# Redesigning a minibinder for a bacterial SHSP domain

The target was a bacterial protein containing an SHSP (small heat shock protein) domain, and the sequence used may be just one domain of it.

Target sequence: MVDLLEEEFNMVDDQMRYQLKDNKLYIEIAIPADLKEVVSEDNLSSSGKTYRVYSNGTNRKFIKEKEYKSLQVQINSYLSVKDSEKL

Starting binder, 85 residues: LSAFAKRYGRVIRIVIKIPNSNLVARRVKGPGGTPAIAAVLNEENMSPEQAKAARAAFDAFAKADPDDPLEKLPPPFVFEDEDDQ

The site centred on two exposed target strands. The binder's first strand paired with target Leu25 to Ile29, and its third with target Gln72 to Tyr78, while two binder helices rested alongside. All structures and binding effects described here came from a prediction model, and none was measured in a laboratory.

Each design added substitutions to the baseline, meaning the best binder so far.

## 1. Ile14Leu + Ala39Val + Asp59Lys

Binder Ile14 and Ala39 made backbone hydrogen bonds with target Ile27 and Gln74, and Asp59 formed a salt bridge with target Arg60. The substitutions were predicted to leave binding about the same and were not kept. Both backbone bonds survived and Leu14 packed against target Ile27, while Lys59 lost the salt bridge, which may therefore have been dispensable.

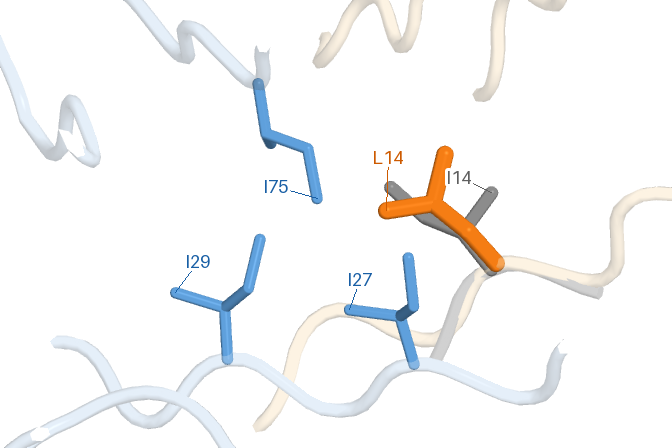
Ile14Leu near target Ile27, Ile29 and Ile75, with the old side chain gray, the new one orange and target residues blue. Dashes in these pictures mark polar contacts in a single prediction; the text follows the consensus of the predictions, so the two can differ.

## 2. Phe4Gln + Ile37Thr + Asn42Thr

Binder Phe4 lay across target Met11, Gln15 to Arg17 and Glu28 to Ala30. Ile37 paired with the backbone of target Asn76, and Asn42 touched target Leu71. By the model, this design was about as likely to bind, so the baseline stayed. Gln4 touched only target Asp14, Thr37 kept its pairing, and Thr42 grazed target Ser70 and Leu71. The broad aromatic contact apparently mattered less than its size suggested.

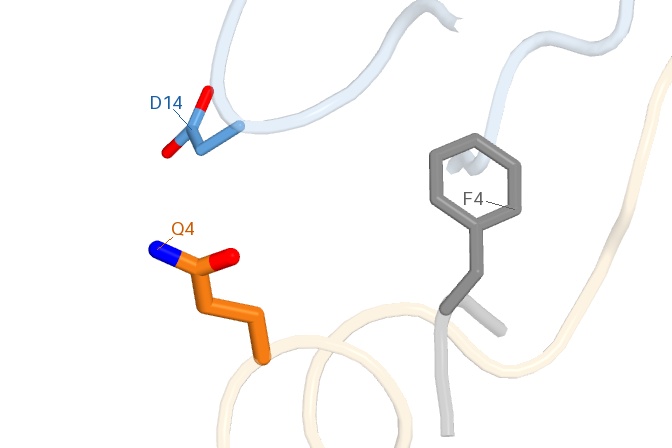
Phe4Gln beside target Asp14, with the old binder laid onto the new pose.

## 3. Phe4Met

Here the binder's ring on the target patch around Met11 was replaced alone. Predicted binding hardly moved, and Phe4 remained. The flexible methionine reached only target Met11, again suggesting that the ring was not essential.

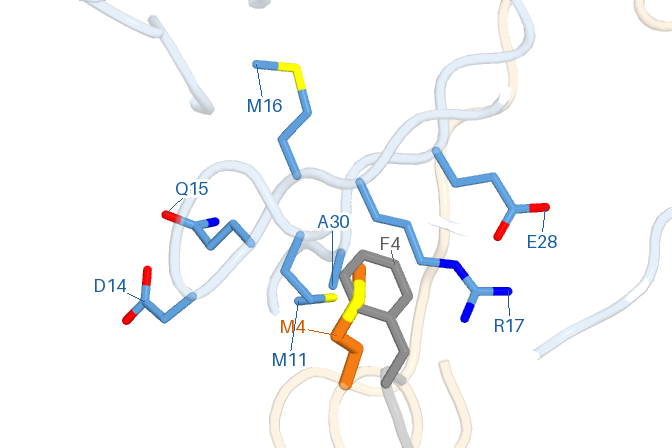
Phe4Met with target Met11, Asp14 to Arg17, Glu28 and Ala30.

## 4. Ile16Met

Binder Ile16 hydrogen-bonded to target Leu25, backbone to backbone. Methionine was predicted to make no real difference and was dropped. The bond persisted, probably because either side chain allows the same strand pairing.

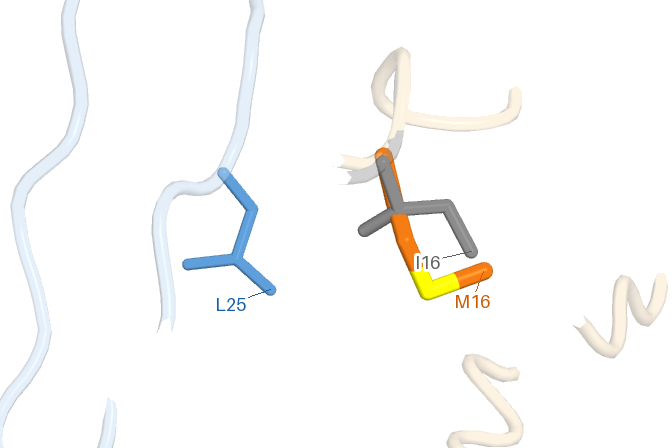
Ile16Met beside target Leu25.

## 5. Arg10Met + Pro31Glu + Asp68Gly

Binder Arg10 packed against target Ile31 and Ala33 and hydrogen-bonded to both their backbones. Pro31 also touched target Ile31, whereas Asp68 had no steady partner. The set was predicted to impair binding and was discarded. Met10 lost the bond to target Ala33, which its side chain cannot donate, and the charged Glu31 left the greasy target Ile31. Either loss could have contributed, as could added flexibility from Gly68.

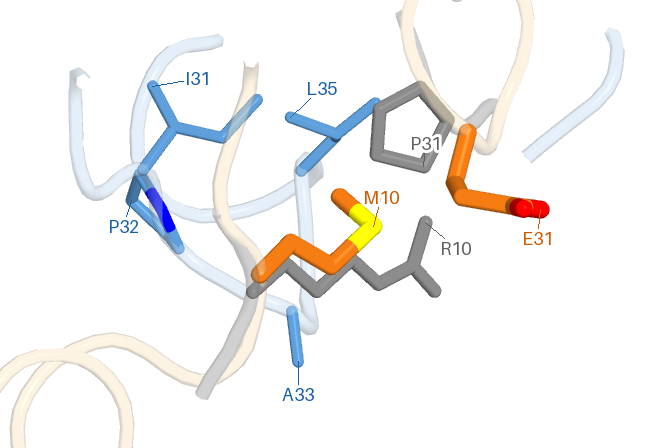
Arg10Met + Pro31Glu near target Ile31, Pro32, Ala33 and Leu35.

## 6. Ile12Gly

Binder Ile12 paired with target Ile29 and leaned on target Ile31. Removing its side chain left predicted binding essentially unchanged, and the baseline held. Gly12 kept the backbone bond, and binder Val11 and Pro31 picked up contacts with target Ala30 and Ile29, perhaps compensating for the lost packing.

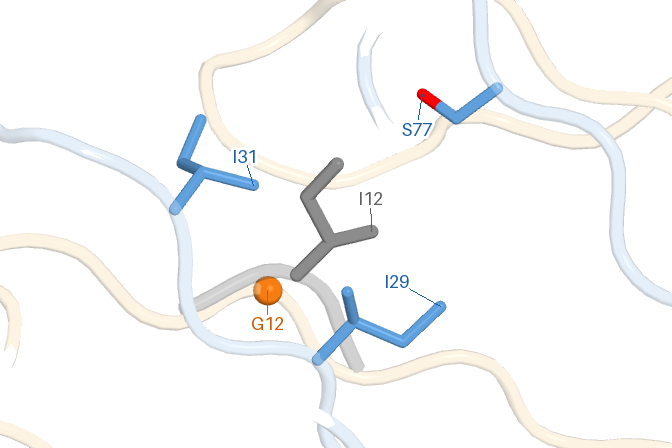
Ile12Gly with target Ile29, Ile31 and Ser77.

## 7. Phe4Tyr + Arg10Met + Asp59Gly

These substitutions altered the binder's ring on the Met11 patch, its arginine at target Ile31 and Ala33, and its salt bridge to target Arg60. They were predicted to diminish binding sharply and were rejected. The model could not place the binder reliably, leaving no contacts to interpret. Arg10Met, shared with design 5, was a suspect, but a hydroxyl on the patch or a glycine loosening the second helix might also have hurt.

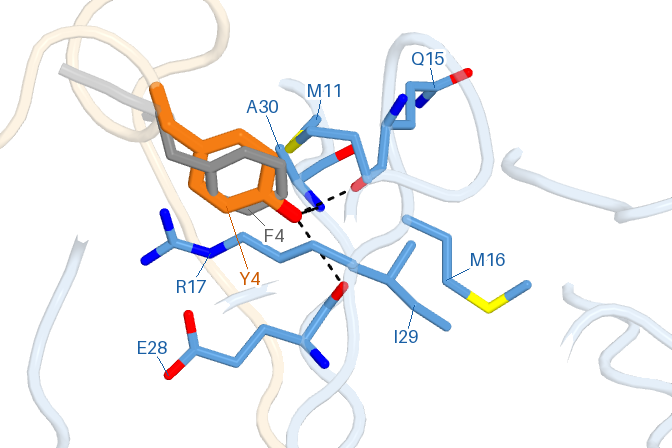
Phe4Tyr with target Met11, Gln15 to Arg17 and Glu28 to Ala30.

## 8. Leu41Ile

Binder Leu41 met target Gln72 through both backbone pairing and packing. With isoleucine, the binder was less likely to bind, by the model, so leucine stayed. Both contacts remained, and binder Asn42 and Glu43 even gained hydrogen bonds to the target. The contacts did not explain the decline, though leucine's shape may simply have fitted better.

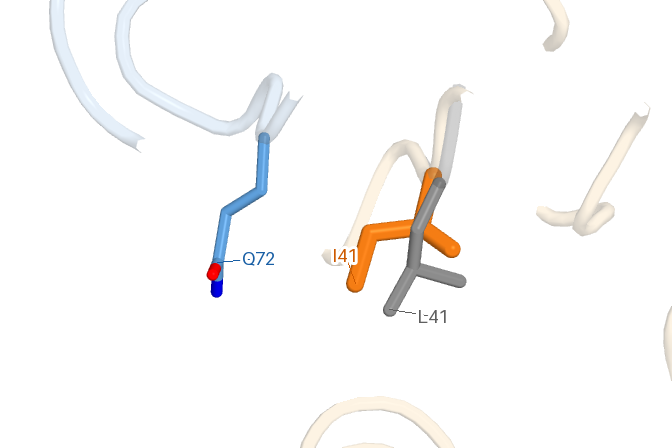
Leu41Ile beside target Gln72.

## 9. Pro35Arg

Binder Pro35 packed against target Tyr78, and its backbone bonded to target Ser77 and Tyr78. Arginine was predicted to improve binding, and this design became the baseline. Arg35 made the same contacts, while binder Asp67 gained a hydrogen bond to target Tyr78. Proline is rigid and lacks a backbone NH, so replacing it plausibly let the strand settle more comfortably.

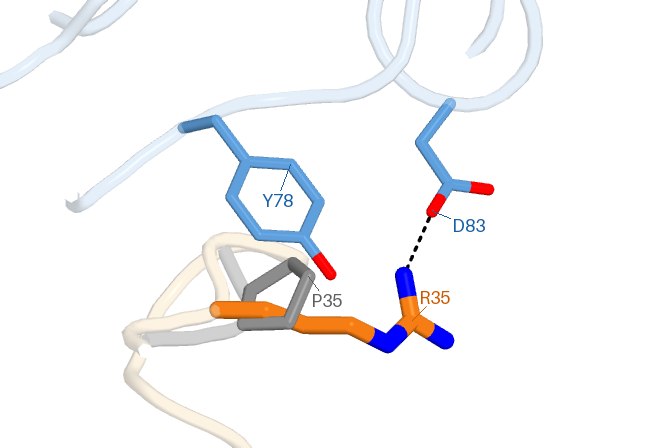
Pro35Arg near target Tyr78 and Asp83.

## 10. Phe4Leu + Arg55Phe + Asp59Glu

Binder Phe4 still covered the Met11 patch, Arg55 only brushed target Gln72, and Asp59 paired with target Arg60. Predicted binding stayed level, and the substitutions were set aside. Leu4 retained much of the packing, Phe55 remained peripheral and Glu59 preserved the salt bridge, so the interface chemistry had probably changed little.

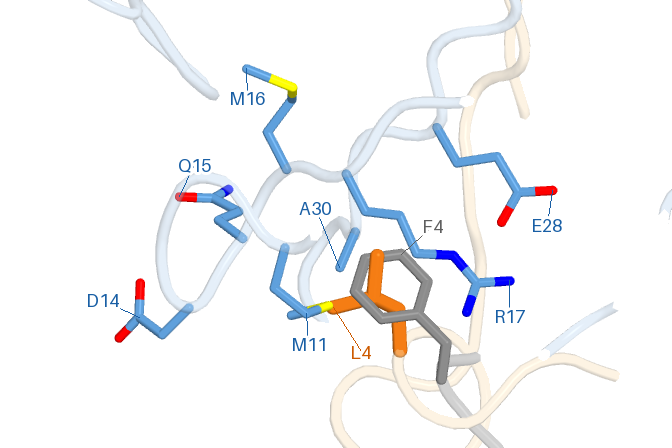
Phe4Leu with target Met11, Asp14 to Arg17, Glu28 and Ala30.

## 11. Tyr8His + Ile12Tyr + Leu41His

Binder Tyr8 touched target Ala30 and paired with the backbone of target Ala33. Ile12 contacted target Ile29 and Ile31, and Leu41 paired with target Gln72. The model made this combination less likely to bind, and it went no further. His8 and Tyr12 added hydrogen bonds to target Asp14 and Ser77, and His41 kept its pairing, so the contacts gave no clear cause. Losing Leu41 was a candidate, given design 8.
* * *
» **DESCRIPTION OF THE TASK**: Check every line of the material for the string "bacterial" and give the number of lines that have it, without anything else.

» **EXERCISE ANSWER**: 2